Town of Caraquet

Town of Caraquet

Situated on the shore of Chaleur Bay on  the Acadian Peninsula, the name Caraquet is derived from the Mi’kmaq term for meeting of two rivers. The Caraquet River and Rivière du Nord flow into the Caraquet Bay west of the town.  

The Mi’kmaq were the first to have visited the region, as early as 4000 years ago. Objects have been discovered in the port but it is thought they used the place as a camp and not as a village. The Vikings had visited the region from the year one thousand, then we know that Basque, Breton and Norman fishermen came in the thirteenth century. Jacques Cartier explored the surrounding area in 1534. In 1713, Great Britain obtained Acadia in the Treaty of Utrecht. 

Caraquet was first settled by Gabriel Giraud dit St. Jean who was a French trader and merchant. He married a Mi’kmaq woman and settled in Lower Caraquet.  

Alexis Landry, Town of Caraquet
Alexis Landry

In 1755, the British took Fort Beauséjour and began the deportation of the Acadians. A group of survivors led by Alexis Landry took refuge in Caraquet in 1757 at a place called Sainte-Anne-du-Bocage.

Sainte-Anne-du-Bocage Sanctuary, Town of Caraquet

Several privateers, Captain Saint-Simon and survivors of the Battle of the Restigouche took refuge in the village of Gabriel Giraud in 1760. The following year, Pierre du Calvet made a census of the Chaleur Bay, whose purpose was to determine where and how many Acadians were hiding there.

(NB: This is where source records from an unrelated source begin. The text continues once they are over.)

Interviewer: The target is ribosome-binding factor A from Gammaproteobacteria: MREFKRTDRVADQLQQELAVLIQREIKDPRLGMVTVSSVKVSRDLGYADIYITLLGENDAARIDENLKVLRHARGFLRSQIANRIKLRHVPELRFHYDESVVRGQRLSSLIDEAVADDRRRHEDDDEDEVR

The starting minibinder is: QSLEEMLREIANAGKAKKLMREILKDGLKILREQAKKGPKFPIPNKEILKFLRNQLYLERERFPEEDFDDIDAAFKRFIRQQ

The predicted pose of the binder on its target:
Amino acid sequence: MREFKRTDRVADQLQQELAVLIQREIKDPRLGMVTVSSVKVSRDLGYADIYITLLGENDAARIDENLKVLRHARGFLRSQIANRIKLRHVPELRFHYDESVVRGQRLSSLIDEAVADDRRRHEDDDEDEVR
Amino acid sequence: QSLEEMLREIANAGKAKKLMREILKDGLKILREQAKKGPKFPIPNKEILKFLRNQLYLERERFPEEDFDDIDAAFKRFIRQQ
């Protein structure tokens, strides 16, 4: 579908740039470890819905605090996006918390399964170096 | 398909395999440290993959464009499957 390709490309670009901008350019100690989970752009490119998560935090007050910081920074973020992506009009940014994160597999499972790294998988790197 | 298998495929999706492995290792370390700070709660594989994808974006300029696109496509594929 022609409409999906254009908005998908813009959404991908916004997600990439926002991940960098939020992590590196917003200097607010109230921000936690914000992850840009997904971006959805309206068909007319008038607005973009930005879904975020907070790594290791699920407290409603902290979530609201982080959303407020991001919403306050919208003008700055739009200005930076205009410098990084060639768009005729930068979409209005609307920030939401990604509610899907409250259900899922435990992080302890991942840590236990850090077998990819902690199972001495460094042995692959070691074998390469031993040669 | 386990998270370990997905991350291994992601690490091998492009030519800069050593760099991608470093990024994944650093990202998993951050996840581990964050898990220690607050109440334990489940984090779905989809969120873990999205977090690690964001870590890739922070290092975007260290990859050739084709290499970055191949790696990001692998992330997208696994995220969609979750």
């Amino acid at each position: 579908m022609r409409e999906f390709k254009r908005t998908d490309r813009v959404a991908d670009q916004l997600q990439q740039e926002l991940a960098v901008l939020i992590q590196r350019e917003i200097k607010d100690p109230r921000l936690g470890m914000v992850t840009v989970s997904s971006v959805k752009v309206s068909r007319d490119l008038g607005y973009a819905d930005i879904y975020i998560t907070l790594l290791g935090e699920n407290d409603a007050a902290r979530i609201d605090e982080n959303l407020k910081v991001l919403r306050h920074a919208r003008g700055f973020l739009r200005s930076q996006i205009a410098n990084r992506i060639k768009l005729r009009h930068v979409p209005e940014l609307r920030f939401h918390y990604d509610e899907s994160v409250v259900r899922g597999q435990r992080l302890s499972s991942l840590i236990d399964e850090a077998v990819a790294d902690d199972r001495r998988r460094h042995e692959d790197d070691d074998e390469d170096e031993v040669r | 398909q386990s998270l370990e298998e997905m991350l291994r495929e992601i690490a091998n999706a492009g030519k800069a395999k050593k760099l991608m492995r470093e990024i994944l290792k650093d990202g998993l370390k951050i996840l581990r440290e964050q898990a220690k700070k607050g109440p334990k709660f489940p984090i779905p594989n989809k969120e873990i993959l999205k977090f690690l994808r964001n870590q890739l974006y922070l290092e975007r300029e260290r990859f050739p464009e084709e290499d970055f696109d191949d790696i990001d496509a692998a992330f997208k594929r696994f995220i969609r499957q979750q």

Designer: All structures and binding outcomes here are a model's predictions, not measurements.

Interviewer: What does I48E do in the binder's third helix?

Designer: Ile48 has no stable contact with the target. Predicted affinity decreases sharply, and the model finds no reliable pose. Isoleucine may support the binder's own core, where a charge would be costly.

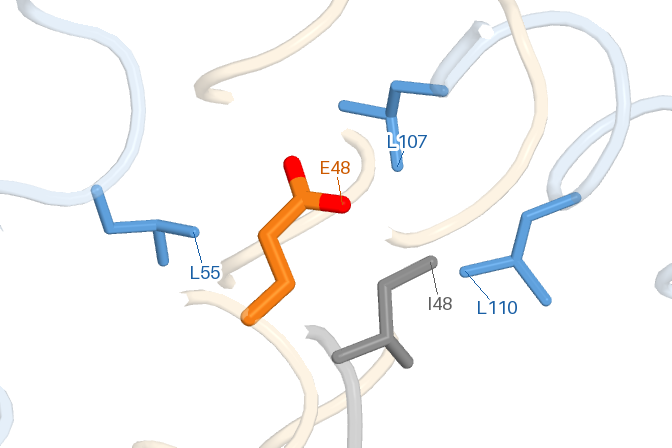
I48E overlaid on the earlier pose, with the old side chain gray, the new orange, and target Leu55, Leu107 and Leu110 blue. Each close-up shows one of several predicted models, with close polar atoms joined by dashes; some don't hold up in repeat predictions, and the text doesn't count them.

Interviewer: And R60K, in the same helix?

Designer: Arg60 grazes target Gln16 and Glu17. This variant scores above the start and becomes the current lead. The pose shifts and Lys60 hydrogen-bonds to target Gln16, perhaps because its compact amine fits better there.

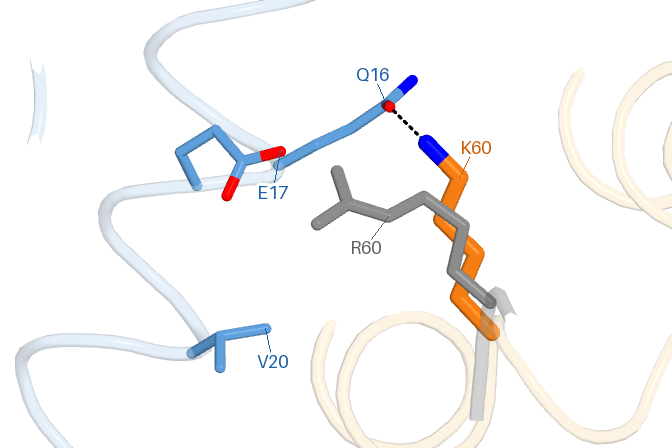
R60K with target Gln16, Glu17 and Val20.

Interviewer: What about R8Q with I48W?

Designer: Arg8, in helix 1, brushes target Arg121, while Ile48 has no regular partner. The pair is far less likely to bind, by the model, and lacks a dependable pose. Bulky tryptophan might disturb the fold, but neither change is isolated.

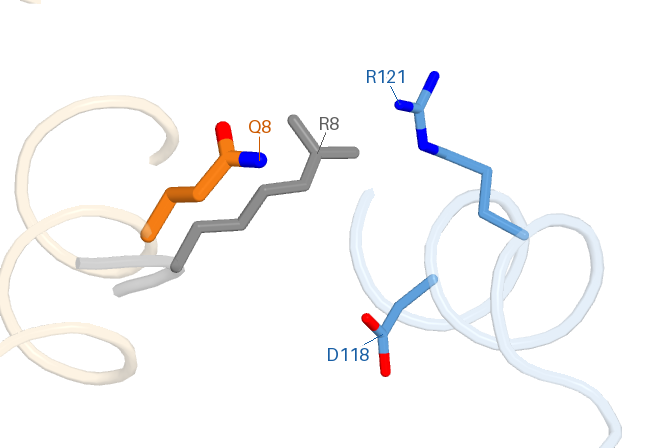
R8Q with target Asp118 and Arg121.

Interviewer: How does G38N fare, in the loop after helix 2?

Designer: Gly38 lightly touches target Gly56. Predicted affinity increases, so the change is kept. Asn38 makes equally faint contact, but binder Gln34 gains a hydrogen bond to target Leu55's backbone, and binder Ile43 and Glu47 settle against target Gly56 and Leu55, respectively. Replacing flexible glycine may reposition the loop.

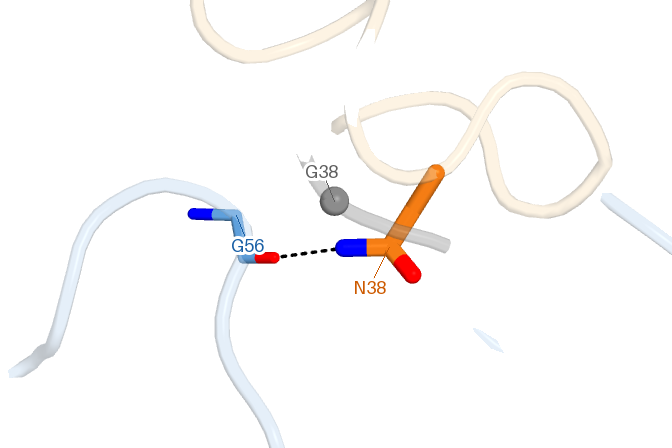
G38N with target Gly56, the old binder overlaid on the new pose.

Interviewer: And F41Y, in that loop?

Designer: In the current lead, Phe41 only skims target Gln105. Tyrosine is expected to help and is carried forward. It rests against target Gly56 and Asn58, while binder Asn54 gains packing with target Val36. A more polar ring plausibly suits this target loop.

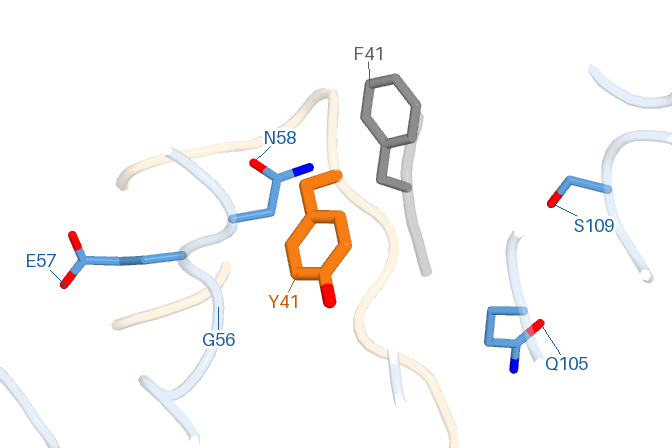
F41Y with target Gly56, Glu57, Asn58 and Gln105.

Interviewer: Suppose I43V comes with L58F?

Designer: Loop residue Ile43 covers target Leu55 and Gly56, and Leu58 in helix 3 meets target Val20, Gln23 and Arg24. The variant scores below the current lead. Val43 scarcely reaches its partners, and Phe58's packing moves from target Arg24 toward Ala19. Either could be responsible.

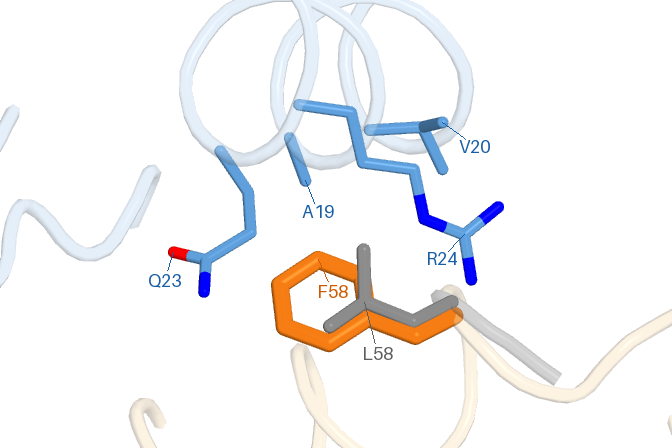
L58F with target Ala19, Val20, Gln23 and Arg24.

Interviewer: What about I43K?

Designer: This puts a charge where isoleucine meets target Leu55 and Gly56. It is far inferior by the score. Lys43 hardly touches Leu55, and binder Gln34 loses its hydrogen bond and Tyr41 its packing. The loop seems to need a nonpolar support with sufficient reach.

In retaliation for the Battle, Roderick Mackenzie captured most of the refugees, including 20 people of the 174 then in Caraquet. The rest of the population emigrated to other places in the Bay of Chaleur, especially Miscou and Bonaventure. 

In 1763, Great Britain finally dispossessed Louis XV of North America in the Treaty of Paris. George III’s Royal Proclamation of 1763 and administrative changes the next year then allowed Acadians on land not occupied by the British. Most families returned to Caraquet from 1766. 

Bourdages Raymond founded a fishing station in 1762 but it was the target of attacks by American privateers in 1776 and by Micmac in 1779. In 1784, François Gionet walked to Halifax where the Great Grant was obtained, legalizing the occupation of Caraquet by 34 families of 57 km². Families of Norman fishermen had meanwhile established themselves in town and were followed by French Canadians. 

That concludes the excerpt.